Baldracchi ha messo in pratica il suggerimento che il linguista Corrado Grassi ha fatto nell’introduzione al suo “Dizionario del dialetto d Montagne”: non bisogna farsi assorbire dall’individuazione dei dati formali; al centro dell’attenzione del ricercatore non dovrebbero esserci gli elementi strutturali; è necessario prestare tanta attenzione alle situazioni in cui agiscono i parlanti, evidenziare agli aspetti illocutivi delle parole, vedere cioè come esse giocano nei contesti, in bocca a persone diverse.

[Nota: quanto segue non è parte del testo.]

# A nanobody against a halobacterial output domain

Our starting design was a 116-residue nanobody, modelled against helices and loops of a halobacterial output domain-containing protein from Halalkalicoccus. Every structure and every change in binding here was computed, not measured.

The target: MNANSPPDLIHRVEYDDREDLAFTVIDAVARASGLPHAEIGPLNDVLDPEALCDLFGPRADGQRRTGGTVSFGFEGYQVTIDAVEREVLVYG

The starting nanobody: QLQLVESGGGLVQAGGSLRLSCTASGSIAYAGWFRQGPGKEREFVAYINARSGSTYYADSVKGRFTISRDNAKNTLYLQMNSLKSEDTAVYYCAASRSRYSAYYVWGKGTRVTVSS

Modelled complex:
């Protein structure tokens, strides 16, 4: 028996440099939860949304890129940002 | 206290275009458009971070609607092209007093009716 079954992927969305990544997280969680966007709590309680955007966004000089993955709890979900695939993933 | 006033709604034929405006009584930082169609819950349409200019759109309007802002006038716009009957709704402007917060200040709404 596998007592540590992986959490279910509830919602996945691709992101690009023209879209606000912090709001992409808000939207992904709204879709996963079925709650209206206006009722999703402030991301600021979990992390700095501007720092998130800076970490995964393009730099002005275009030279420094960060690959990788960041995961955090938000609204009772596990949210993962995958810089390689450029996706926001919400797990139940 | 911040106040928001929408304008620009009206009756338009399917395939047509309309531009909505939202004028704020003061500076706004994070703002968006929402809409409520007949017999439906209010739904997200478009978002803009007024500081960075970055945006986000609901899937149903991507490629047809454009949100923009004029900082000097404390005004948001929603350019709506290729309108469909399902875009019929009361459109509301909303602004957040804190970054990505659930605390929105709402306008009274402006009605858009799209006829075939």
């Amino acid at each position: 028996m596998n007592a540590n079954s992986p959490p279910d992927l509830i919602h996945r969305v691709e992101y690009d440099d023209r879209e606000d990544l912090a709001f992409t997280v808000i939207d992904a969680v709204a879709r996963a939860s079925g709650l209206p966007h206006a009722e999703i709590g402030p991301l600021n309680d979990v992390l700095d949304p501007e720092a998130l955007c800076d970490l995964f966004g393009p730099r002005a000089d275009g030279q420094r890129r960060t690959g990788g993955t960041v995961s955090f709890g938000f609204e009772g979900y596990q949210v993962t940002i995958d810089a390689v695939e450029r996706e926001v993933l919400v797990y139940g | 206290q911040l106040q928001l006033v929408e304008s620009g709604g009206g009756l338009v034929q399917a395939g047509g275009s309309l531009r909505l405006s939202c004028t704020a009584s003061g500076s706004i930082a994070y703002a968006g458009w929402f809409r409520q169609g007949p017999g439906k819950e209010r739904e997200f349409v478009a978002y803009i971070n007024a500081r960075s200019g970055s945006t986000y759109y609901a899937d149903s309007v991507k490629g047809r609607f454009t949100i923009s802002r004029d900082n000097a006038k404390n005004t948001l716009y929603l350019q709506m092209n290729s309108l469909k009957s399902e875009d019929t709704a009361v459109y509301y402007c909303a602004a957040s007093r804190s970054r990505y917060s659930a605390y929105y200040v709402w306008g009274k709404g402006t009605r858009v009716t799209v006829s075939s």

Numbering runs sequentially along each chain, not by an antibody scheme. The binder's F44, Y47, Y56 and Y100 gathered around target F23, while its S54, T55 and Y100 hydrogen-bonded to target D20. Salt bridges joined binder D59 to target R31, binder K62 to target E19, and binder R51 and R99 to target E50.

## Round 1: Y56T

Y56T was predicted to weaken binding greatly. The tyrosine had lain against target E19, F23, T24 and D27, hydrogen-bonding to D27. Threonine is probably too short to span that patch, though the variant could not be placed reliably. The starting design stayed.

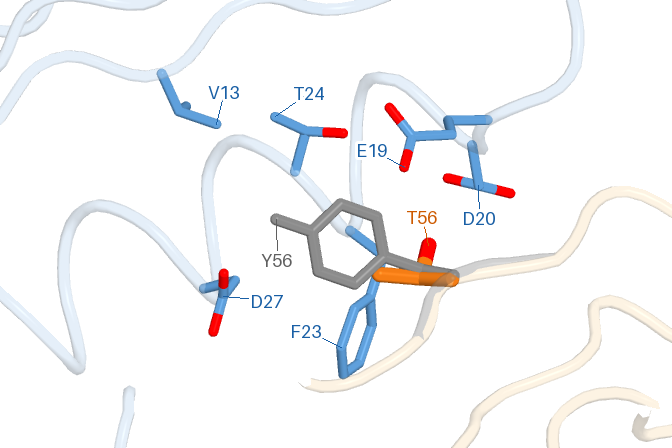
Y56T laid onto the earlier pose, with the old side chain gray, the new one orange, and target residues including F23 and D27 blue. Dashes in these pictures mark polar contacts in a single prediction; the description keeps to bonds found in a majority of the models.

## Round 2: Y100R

Questo ha una conseguenza enorme per i difensori del dialetto: il dialetto non si salva partendo dalla parola, o dalla scuola, ma dal suo uso e dall’osservazione del vissuto. Faccio altri due esempi di come Baldracchi ha registrato il nesso tra la parola e una situazione specifica.

Racconta dello straccivendolo di mezzo secolo fa. Girava la valle gridando alle donne “Stracemarie”. Per lui ogni donna era una Maria. Ma per tutti - poi - “stracemarie” ha significato semplicemente lo straccivendolo.

La parola “squintarnà” significa povero in canna, è sinonimo di “pòrdiaol”, ma il termine assume un colorito e una simpatia diversa quando Alberto riporta il modo di dire “squintarnà come chéi da Sèrle” e ricorda i poveri del paese bresciano che facevano accattonaggio nella nostra valle.

In questo libro, a volte, la rievocazione del passato si carica di nostalgia: “anni di miseria quelli, ma ci volevamo bene... oggi non è più così”. Non è più così neppure sul piano professionale. Parlando dello “stradùn” che aveva ai lati “muri fatti con grosse pietre, sagomate e combacianti ad arte”, l’Autore commenta: “Sono vere e proprie opere d’arte che solo i vecchi muratori erano all’altezza di fare”.

Alberto marca la differenza tra ieri e oggi. Lo fa per esempio quando parla “della colazione dei tempi andati” o dei giochi dei bambini. Il “tirastopa” non si usa più, nessuno spinge più per le strade del paese i “cerchiùn” senza raggi di una bicicletta. Marca la differenza quando parla della “Madòna dele cìgole”, la sagra di Strada, quando le donne comperavano le cipolle dagli ortolani di Salò. “Già da anni - annota - la sagra è ridotta al pomeriggio e le cipolle sono sparite”.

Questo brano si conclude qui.